Your task => Please write out every entry below exactly, leaving out any pictures.

________________________________________

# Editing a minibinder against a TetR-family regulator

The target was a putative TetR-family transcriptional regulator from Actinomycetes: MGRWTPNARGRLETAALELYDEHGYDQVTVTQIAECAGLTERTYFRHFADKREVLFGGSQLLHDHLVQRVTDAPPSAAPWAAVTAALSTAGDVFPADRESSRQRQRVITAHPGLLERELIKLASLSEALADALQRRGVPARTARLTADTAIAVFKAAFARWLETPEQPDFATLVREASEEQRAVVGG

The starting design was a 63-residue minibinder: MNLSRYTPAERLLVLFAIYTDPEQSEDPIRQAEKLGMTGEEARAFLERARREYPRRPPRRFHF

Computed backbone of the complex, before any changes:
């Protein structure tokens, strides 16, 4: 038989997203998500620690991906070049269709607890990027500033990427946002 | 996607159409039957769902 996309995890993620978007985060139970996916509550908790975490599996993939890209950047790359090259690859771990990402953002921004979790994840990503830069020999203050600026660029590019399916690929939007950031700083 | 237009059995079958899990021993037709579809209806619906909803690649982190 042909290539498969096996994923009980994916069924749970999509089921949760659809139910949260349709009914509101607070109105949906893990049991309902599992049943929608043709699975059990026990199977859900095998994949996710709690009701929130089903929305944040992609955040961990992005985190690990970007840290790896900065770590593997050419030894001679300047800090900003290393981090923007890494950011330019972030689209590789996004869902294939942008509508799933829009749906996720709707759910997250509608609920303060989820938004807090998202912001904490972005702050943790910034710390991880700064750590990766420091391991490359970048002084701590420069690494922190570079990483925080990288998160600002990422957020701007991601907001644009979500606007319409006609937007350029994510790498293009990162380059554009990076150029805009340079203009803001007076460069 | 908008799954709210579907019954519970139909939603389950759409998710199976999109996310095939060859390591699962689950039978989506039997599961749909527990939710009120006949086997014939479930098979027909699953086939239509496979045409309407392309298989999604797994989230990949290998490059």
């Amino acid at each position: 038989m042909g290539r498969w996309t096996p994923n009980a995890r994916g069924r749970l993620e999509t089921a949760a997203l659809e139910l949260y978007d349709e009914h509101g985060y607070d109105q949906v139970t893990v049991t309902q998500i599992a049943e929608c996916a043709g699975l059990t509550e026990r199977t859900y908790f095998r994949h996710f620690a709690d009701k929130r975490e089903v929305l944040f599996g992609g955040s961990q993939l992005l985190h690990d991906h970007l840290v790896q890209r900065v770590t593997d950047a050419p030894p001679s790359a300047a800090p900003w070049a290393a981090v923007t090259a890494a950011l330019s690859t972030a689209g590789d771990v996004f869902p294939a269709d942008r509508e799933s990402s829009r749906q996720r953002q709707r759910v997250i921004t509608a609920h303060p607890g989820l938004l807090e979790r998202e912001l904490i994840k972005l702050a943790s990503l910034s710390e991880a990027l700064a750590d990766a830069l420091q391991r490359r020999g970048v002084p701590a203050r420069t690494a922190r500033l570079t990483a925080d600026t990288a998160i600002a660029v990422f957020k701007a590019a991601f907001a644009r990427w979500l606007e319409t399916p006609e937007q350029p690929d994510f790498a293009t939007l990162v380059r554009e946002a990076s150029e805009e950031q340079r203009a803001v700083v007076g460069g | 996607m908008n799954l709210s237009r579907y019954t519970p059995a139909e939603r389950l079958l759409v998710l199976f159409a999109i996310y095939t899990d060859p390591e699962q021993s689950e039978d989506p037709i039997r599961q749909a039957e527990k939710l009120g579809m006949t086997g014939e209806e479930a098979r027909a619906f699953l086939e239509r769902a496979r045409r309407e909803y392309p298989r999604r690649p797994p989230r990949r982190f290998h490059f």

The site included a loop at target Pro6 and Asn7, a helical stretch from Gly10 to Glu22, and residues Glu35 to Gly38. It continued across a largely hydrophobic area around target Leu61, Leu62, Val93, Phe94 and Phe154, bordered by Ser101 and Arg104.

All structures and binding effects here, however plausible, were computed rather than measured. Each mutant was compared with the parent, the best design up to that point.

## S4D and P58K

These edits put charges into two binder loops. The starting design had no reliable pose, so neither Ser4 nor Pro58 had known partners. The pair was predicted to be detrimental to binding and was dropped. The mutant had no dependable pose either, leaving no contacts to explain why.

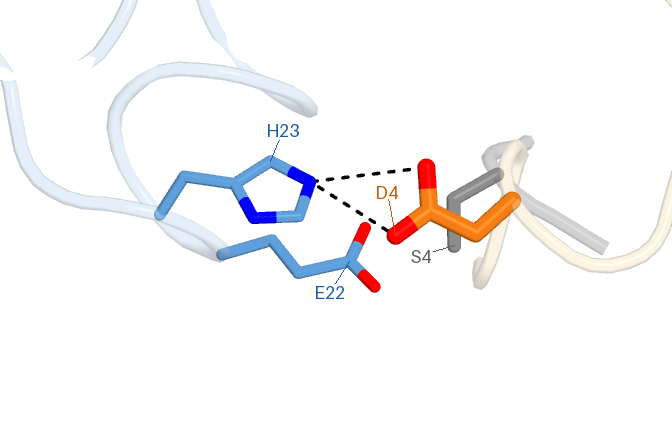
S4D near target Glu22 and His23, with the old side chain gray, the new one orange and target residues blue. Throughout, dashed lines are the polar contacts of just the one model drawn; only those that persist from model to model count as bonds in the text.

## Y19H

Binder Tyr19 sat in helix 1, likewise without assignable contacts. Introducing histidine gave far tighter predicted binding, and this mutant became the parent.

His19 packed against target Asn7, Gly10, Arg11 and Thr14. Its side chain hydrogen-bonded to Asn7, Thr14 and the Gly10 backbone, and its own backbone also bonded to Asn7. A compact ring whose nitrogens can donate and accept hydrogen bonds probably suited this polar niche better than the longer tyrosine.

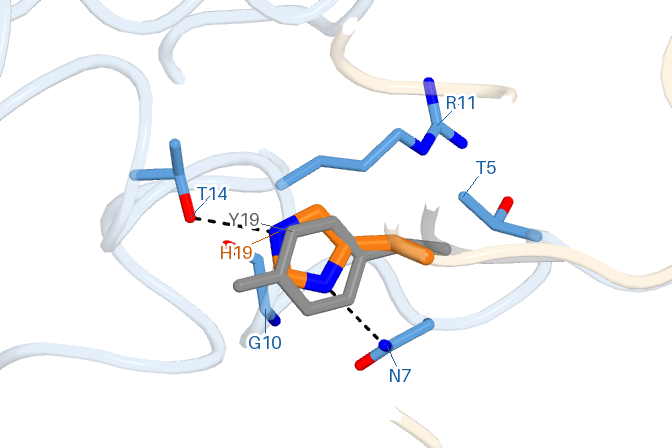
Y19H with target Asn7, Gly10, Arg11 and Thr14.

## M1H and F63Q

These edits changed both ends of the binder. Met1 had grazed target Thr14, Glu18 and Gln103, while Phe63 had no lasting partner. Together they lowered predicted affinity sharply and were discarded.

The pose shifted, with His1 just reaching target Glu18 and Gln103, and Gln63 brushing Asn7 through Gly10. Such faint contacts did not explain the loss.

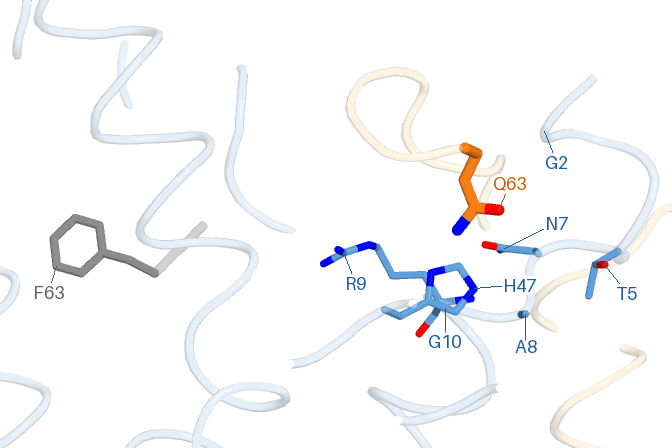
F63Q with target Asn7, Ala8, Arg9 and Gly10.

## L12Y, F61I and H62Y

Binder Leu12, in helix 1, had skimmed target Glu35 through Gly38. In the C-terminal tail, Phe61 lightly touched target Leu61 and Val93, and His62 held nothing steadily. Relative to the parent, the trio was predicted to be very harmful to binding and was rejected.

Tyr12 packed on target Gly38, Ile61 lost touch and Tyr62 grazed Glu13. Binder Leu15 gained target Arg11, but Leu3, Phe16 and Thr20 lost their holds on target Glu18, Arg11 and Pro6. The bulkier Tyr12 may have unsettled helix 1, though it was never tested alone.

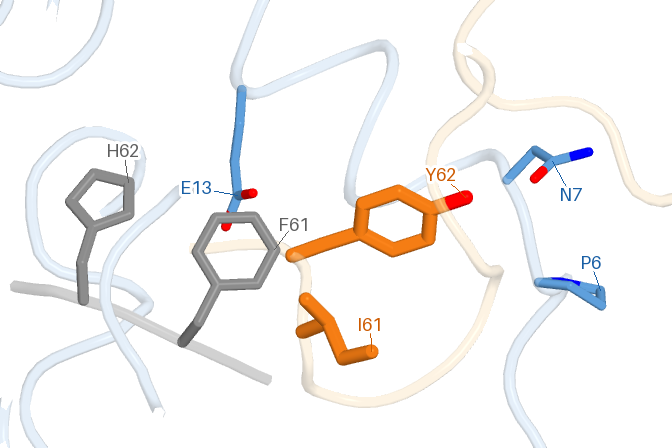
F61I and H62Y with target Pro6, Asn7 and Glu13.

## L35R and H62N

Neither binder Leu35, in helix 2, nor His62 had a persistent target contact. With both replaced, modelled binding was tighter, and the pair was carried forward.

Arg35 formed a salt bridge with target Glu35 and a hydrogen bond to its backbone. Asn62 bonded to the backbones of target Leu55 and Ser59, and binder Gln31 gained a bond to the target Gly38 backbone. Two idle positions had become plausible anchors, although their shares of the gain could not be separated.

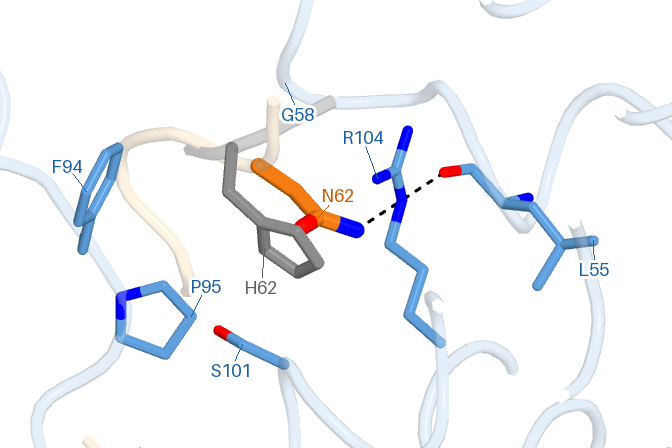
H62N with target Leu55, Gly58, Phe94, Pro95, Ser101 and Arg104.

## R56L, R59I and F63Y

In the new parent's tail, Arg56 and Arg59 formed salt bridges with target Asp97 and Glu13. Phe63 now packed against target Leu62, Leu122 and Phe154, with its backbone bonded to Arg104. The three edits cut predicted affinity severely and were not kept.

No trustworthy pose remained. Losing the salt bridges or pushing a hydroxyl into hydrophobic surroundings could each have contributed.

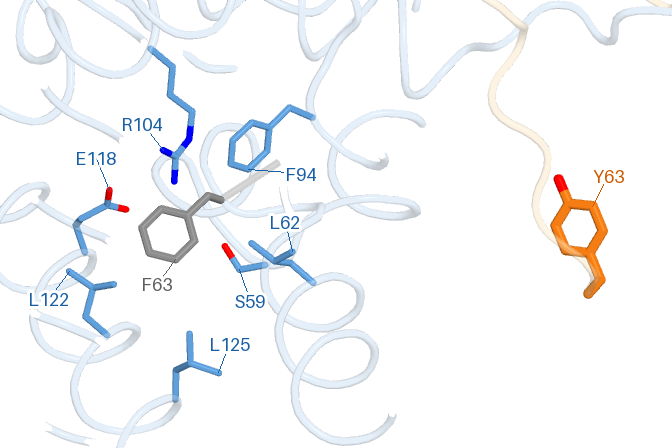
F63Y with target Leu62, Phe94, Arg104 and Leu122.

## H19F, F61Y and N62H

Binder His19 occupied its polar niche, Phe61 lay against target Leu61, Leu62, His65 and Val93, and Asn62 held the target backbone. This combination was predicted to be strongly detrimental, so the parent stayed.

________________________________________

Written response =>
# Editing a minibinder against a TetR-family regulator

The target was a putative TetR-family transcriptional regulator from Actinomycetes: MGRWTPNARGRLETAALELYDEHGYDQVTVTQIAECAGLTERTYFRHFADKREVLFGGSQLLHDHLVQRVTDAPPSAAPWAAVTAALSTAGDVFPADRESSRQRQRVITAHPGLLERELIKLASLSEALADALQRRGVPARTARLTADTAIAVFKAAFARWLETPEQPDFATLVREASEEQRAVVGG

The starting design was a 63-residue minibinder: MNLSRYTPAERLLVLFAIYTDPEQSEDPIRQAEKLGMTGEEARAFLERARREYPRRPPRRFHF

Computed backbone of the complex, before any changes:
């Protein structure tokens, strides 16, 4: 038989997203998500620690991906070049269709607890990027500033990427946002 | 996607159409039957769902 996309995890993620978007985060139970996916509550908790975490599996993939890209950047790359090259690859771990990402953002921004979790994840990503830069020999203050600026660029590019399916690929939007950031700083 | 237009059995079958899990021993037709579809209806619906909803690649982190 042909290539498969096996994923009980994916069924749970999509089921949760659809139910949260349709009914509101607070109105949906893990049991309902599992049943929608043709699975059990026990199977859900095998994949996710709690009701929130089903929305944040992609955040961990992005985190690990970007840290790896900065770590593997050419030894001679300047800090900003290393981090923007890494950011330019972030689209590789996004869902294939942008509508799933829009749906996720709707759910997250509608609920303060989820938004807090998202912001904490972005702050943790910034710390991880700064750590990766420091391991490359970048002084701590420069690494922190570079990483925080990288998160600002990422957020701007991601907001644009979500606007319409006609937007350029994510790498293009990162380059554009990076150029805009340079203009803001007076460069 | 908008799954709210579907019954519970139909939603389950759409998710199976999109996310095939060859390591699962689950039978989506039997599961749909527990939710009120006949086997014939479930098979027909699953086939239509496979045409309407392309298989999604797994989230990949290998490059």
């Amino acid at each position: 038989m042909g290539r498969w996309t096996p994923n009980a995890r994916g069924r749970l993620e999509t089921a949760a997203l659809e139910l949260y978007d349709e009914h509101g985060y607070d109105q949906v139970t893990v049991t309902q998500i599992a049943e929608c996916a043709g699975l059990t509550e026990r199977t859900y908790f095998r994949h996710f620690a709690d009701k929130r975490e089903v929305l944040f599996g992609g955040s961990q993939l992005l985190h690990d991906h970007l840290v790896q890209r900065v770590t593997d950047a050419p030894p001679s790359a300047a800090p900003w070049a290393a981090v923007t090259a890494a950011l330019s690859t972030a689209g590789d771990v996004f869902p294939a269709d942008r509508e799933s990402s829009r749906q996720r953002q709707r759910v997250i921004t509608a609920h303060p607890g989820l938004l807090e979790r998202e912001l904490i994840k972005l702050a943790s990503l910034s710390e991880a990027l700064a750590d990766a830069l420091q391991r490359r020999g970048v002084p701590a203050r420069t690494a922190r500033l570079t990483a925080d600026t990288a998160i600002a660029v990422f957020k701007a590019a991601f907001a644009r990427w979500l606007e319409t399916p006609e937007q350029p690929d994510f790498a293009t939007l990162v380059r554009e946002a990076s150029e805009e950031q340079r203009a803001v700083v007076g460069g | 996607m908008n799954l709210s237009r579907y019954t519970p059995a139909e939603r389950l079958l759409v998710l199976f159409a999109i996310y095939t899990d060859p390591e699962q021993s689950e039978d989506p037709i039997r599961q749909a039957e527990k939710l009120g579809m006949t086997g014939e209806e479930a098979r027909a619906f699953l086939e239509r769902a496979r045409r309407e909803y392309p298989r999604r690649p797994p989230r990949r982190f290998h490059f």

The site included a loop at target Pro6 and Asn7, a helical stretch from Gly10 to Glu22, and residues Glu35 to Gly38. It continued across a largely hydrophobic area around target Leu61, Leu62, Val93, Phe94 and Phe154, bordered by Ser101 and Arg104.

All structures and binding effects here, however plausible, were computed rather than measured. Each mutant was compared with the parent, the best design up to that point.

## S4D and P58K

These edits put charges into two binder loops. The starting design had no reliable pose, so neither Ser4 nor Pro58 had known partners. The pair was predicted to be detrimental to binding and was dropped. The mutant had no dependable pose either, leaving no contacts to explain why.

S4D near target Glu22 and His23, with the old side chain gray, the new one orange and target residues blue. Throughout, dashed lines are the polar contacts of just the one model drawn; only those that persist from model to model count as bonds in the text.

## Y19H

Binder Tyr19 sat in helix 1, likewise without assignable contacts. Introducing histidine gave far tighter predicted binding, and this mutant became the parent.

His19 packed against target Asn7, Gly10, Arg11 and Thr14. Its side chain hydrogen-bonded to Asn7, Thr14 and the Gly10 backbone, and its own backbone also bonded to Asn7. A compact ring whose nitrogens can donate and accept hydrogen bonds probably suited this polar niche better than the longer tyrosine.

Y19H with target Asn7, Gly10, Arg11 and Thr14.

## M1H and F63Q

These edits changed both ends of the binder. Met1 had grazed target Thr14, Glu18 and Gln103, while Phe63 had no lasting partner. Together they lowered predicted affinity sharply and were discarded.

The pose shifted, with His1 just reaching target Glu18 and Gln103, and Gln63 brushing Asn7 through Gly10. Such faint contacts did not explain the loss.

F63Q with target Asn7, Ala8, Arg9 and Gly10.

## L12Y, F61I and H62Y

Binder Leu12, in helix 1, had skimmed target Glu35 through Gly38. In the C-terminal tail, Phe61 lightly touched target Leu61 and Val93, and His62 held nothing steadily. Relative to the parent, the trio was predicted to be very harmful to binding and was rejected.

Tyr12 packed on target Gly38, Ile61 lost touch and Tyr62 grazed Glu13. Binder Leu15 gained target Arg11, but Leu3, Phe16 and Thr20 lost their holds on target Glu18, Arg11 and Pro6. The bulkier Tyr12 may have unsettled helix 1, though it was never tested alone.

F61I and H62Y with target Pro6, Asn7 and Glu13.

## L35R and H62N

Neither binder Leu35, in helix 2, nor His62 had a persistent target contact. With both replaced, modelled binding was tighter, and the pair was carried forward.

Arg35 formed a salt bridge with target Glu35 and a hydrogen bond to its backbone. Asn62 bonded to the backbones of target Leu55 and Ser59, and binder Gln31 gained a bond to the target Gly38 backbone. Two idle positions had become plausible anchors, although their shares of the gain could not be separated.

H62N with target Leu55, Gly58, Phe94, Pro95, Ser101 and Arg104.

## R56L, R59I and F63Y

In the new parent's tail, Arg56 and Arg59 formed salt bridges with target Asp97 and Glu13. Phe63 now packed against target Leu62, Leu122 and Phe154, with its backbone bonded to Arg104. The three edits cut predicted affinity severely and were not kept.

No trustworthy pose remained. Losing the salt bridges or pushing a hydroxyl into hydrophobic surroundings could each have contributed.

F63Y with target Leu62, Phe94, Arg104 and Leu122.

## H19F, F61Y and N62H

Binder His19 occupied its polar niche, Phe61 lay against target Leu61, Leu62, His65 and Val93, and Asn62 held the target backbone. This combination was predicted to be strongly detrimental, so the parent stayed.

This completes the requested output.